(Records drawn from a dataset)
━━━━━━━━━━

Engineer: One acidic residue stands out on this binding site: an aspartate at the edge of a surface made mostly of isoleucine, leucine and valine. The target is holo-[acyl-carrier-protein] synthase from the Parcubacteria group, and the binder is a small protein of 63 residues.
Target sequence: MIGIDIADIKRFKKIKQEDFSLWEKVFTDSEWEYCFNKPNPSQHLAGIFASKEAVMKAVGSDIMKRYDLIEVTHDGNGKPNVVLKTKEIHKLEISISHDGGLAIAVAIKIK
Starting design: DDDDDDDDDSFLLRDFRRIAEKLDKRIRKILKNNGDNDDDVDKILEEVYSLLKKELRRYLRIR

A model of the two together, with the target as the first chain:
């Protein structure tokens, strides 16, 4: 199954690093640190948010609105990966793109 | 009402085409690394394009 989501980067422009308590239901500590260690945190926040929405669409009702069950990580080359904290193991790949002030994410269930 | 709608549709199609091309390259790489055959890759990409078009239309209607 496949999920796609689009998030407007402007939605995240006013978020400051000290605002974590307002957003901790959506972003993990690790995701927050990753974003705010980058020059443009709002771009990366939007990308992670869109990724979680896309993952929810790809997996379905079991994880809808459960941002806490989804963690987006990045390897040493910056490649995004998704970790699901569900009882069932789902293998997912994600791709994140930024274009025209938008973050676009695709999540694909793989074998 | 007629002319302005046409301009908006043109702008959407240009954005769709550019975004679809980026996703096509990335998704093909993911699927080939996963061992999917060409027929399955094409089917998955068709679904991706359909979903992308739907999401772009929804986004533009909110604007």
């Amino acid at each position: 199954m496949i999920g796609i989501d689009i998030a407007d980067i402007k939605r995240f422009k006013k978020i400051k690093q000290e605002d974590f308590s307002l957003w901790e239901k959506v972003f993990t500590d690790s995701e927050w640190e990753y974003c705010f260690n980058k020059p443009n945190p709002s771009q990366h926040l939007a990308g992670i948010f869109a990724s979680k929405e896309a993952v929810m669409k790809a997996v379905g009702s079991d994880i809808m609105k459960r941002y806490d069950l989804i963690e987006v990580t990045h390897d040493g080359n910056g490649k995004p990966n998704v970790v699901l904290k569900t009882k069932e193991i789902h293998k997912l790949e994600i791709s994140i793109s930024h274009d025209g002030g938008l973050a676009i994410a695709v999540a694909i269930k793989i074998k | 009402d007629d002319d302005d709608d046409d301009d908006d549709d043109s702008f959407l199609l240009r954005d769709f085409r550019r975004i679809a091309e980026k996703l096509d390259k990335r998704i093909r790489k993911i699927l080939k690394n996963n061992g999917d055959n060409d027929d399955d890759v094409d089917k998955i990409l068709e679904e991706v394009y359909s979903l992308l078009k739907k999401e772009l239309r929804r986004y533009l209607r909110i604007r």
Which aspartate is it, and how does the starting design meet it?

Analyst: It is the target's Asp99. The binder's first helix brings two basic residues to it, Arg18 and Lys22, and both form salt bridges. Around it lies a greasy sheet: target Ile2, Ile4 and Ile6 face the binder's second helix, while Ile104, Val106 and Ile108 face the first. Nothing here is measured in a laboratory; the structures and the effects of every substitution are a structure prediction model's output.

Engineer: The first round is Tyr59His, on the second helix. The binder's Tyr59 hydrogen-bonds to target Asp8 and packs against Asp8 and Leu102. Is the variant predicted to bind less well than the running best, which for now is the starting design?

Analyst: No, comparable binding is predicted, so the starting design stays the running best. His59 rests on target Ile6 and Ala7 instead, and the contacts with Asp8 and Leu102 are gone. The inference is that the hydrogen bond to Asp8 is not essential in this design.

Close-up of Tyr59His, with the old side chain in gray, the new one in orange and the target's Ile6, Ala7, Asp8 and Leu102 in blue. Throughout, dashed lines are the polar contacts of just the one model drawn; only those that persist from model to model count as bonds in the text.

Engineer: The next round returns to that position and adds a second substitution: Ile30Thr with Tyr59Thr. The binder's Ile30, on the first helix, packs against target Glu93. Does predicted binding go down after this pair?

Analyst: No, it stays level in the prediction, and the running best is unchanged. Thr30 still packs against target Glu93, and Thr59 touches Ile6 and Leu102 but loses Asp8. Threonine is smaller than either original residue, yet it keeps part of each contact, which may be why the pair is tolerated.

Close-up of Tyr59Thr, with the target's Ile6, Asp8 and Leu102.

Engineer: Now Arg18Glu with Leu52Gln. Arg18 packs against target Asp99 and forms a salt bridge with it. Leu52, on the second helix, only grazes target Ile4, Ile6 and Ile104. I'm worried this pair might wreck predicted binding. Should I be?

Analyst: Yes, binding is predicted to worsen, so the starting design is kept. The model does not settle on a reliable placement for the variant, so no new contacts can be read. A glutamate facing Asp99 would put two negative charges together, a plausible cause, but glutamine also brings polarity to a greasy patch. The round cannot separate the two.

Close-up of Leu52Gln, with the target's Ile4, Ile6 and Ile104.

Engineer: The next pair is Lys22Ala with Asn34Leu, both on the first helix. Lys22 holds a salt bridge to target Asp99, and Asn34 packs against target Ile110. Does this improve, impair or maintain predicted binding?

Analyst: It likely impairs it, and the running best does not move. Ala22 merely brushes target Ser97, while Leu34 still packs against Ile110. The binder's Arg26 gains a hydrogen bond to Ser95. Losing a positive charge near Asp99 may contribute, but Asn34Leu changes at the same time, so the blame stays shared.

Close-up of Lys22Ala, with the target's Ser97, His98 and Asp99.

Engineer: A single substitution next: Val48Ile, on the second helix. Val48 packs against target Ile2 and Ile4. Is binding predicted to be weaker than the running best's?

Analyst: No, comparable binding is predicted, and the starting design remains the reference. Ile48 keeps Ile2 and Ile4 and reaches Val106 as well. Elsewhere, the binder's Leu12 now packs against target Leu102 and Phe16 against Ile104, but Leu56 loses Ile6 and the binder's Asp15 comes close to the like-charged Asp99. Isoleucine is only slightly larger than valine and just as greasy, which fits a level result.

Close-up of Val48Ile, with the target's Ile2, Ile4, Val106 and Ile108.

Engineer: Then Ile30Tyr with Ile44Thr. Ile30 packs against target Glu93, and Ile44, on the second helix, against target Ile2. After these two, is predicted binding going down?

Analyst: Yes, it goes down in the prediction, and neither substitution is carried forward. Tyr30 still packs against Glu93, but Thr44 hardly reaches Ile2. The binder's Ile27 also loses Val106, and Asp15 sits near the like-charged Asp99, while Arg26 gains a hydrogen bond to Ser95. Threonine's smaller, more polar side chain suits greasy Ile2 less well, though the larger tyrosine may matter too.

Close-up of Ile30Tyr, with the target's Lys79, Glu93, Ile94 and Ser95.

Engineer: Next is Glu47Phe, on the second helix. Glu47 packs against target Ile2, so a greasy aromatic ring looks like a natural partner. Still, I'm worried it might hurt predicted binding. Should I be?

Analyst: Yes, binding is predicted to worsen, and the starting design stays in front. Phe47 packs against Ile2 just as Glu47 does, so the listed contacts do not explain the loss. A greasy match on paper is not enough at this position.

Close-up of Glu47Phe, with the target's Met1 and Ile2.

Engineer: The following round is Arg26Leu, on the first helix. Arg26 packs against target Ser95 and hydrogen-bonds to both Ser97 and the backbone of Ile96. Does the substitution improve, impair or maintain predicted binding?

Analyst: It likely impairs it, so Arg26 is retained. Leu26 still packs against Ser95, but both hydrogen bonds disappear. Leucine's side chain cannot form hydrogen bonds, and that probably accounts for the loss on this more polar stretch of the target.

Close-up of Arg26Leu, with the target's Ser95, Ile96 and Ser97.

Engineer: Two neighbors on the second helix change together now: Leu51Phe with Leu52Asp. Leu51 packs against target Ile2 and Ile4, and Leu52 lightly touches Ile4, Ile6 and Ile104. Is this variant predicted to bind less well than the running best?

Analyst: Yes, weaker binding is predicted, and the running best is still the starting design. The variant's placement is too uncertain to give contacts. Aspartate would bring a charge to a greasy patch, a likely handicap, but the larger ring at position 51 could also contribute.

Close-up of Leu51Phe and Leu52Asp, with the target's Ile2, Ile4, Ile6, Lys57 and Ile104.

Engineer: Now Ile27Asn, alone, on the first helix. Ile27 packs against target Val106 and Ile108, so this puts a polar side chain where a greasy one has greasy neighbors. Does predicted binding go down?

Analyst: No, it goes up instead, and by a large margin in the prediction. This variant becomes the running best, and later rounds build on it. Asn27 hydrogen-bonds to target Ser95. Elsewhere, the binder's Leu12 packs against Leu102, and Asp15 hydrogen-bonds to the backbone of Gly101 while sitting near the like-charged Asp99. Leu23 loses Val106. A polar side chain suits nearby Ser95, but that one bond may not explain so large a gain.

━━━━━━━━━━

## Exercise goal
Scan the data above for the string "salt". Copy every line in which it appears.

## Answer space
Analyst: It is the target's Asp99. The binder's first helix brings two basic residues to it, Arg18 and Lys22, and both form salt bridges. Around it lies a greasy sheet: target Ile2, Ile4 and Ile6 face the binder's second helix, while Ile104, Val106 and Ile108 face the first. Nothing here is measured in a laboratory; the structures and the effects of every substitution are a structure prediction model's output.
Engineer: Now Arg18Glu with Leu52Gln. Arg18 packs against target Asp99 and forms a salt bridge with it. Leu52, on the second helix, only grazes target Ile4, Ile6 and Ile104. I'm worried this pair might wreck predicted binding. Should I be?
Engineer: The next pair is Lys22Ala with Asn34Leu, both on the first helix. Lys22 holds a salt bridge to target Asp99, and Asn34 packs against target Ile110. Does this improve, impair or maintain predicted binding?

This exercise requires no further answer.